Five Ways AI Is Changing the Future of Marketing Research for the Better

The rise of artificial intelligence (AI) has fundamentally changed the way companies and brands understand and communicate their target audience. This applies no more than in the field of experience management (XM) and market research.

Artificial intelligence and machine learning can evoke polarized views in public discourse: for example, many welcome AI as a way to reduce repetitive and irrational work; others fear for the same reason and think that artificial intelligence combined with robotics will replace human work.

Researchers have reason to be optimistic about artificial intelligence. Here are five ways that AI can change the future of XM research for the better.

  1. Understand what customers really want

AI gives market researchers access to tools such as powerful automated text analysis, which can analyze millions of comments, both spoken and text, in minutes and create a differentiated understanding of what customers think and want.

Powerful algorithms can learn from respondents and ask appropriate follow-up questions and ask questions that are specific to the interests and needs of an individual interviewee.

With natural language processing and sentiment analysis, market researchers can see trends and feelings in real-time across multiple channels.

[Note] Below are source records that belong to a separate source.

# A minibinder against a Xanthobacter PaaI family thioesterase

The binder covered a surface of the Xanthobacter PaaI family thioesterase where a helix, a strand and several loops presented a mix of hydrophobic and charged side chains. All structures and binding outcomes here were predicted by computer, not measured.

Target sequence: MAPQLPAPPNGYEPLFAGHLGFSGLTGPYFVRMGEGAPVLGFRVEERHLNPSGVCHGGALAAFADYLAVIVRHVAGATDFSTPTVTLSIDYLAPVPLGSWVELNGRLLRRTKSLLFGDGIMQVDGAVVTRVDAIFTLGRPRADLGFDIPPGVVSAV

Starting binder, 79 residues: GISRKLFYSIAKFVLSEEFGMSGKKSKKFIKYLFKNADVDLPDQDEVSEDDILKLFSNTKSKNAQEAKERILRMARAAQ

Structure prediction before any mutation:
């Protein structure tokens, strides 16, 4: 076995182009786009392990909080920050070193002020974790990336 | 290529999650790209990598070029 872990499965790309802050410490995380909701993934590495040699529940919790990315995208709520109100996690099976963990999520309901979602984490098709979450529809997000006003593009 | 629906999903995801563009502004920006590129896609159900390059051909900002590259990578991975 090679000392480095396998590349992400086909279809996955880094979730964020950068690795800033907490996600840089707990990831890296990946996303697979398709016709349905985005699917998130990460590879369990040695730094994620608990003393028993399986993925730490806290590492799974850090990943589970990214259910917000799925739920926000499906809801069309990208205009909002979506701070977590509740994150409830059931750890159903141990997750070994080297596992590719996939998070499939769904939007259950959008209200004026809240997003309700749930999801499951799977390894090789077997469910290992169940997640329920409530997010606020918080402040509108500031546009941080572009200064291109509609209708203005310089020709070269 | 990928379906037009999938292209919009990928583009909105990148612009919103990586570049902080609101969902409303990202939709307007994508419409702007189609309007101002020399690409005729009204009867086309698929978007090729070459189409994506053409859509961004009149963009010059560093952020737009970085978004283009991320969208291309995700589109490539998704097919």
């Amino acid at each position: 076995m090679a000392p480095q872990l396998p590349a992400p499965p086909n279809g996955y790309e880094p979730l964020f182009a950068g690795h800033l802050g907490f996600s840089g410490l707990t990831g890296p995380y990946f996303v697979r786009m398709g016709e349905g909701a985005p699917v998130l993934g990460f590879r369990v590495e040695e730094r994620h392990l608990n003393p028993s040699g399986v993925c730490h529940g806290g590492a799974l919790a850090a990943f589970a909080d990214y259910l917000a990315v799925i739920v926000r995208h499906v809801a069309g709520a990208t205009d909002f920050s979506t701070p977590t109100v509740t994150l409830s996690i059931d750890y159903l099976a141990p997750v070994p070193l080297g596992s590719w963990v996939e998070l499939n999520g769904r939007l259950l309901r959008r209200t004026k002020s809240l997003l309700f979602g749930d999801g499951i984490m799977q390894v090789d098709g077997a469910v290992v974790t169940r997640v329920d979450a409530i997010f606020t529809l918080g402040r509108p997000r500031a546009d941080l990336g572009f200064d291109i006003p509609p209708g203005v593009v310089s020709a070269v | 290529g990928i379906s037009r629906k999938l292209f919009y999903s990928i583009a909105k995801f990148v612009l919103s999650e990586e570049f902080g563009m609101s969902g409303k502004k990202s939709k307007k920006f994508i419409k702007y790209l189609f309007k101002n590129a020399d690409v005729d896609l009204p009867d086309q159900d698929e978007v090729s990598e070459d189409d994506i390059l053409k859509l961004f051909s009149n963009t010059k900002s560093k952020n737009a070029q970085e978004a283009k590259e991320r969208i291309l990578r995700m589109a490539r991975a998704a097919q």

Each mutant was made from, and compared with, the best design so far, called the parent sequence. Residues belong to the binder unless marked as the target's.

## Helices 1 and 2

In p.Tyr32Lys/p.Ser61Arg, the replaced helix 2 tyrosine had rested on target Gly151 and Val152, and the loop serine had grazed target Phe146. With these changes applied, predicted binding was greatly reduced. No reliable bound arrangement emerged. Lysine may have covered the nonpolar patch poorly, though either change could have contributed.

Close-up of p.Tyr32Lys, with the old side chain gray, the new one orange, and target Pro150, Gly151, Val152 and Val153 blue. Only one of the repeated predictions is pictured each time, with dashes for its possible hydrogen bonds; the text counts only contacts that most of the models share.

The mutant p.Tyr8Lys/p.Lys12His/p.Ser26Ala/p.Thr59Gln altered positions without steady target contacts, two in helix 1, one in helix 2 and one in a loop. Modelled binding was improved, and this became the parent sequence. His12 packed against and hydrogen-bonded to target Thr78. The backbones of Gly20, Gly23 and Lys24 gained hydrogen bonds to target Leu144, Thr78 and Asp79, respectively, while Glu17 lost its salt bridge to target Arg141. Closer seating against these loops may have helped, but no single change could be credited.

  1. Find respondents more quickly, accurately, and in ways that maximize existing data

Using artificial intelligence, market researchers can analyze a larger group of respondents and remove those that are not suitable, resulting in better and more personalized lists of potential candidates. Using techniques like access to social graphics and access to blockchain information (ironically) will catch “bots” pretending to be human. In this way, AI helps to speed up the process of finding the best possible respondents and, with other techniques, probability-based sampling.

If you find respondents in customer databases, you can also easily ignore the large amount of existing data that can occur, for example, in the form of past company data collections. AI can unlock and process operational data that may have been ignored and combine it with more recent experience data to finally gain clarity and insights.

Also, researchers work with companies to collect information from customers who choose to share their data to shape products and brands for the future. This data can include revenue, segmentation, and purchases, for example, from rewards programs organized and researched for AI insights.

  1. Remove the bias from customer feedback

Prejudice is a big risk – it can interfere with data integrity. However, AI can remove unconscious human prejudice from both respondents and studio design. For example, if you run data using an assessment tool that uses artificial intelligence, it analyzes the questions and provides real-time suggestions that address the potential bias and improve data collection.

  1. Conduct a thorough secondary search

Secondary research, such as syndicated studies or meta-analyses, and advice from management consultants are often essential for small and large companies to make financially sound decisions. But this type of research and consultant support can be time-consuming and expensive.

Primary research can be faster and cheaper with the help of AI. And the use of artificial intelligence means that companies can quickly analyze secondary research and identify the main trends and themes in the data, without the help of management consultants to do the heavy lifting.

  1. Constantly improve the quality of studies

The quality assurance aspects of AI cannot be overestimated. AI can identify areas where problems need to be improved or where there is prejudice. Machine learning can also be used to optimize feedback collection from future customers based on previous data.

As AI evolves and its use becomes more popular, the potential benefits for XM researchers and companies as a whole only increase. By integrating these technologies, marketers can develop more up-to-date, accurate, and, ultimately, more informative information about their customers, employees, products, and brands.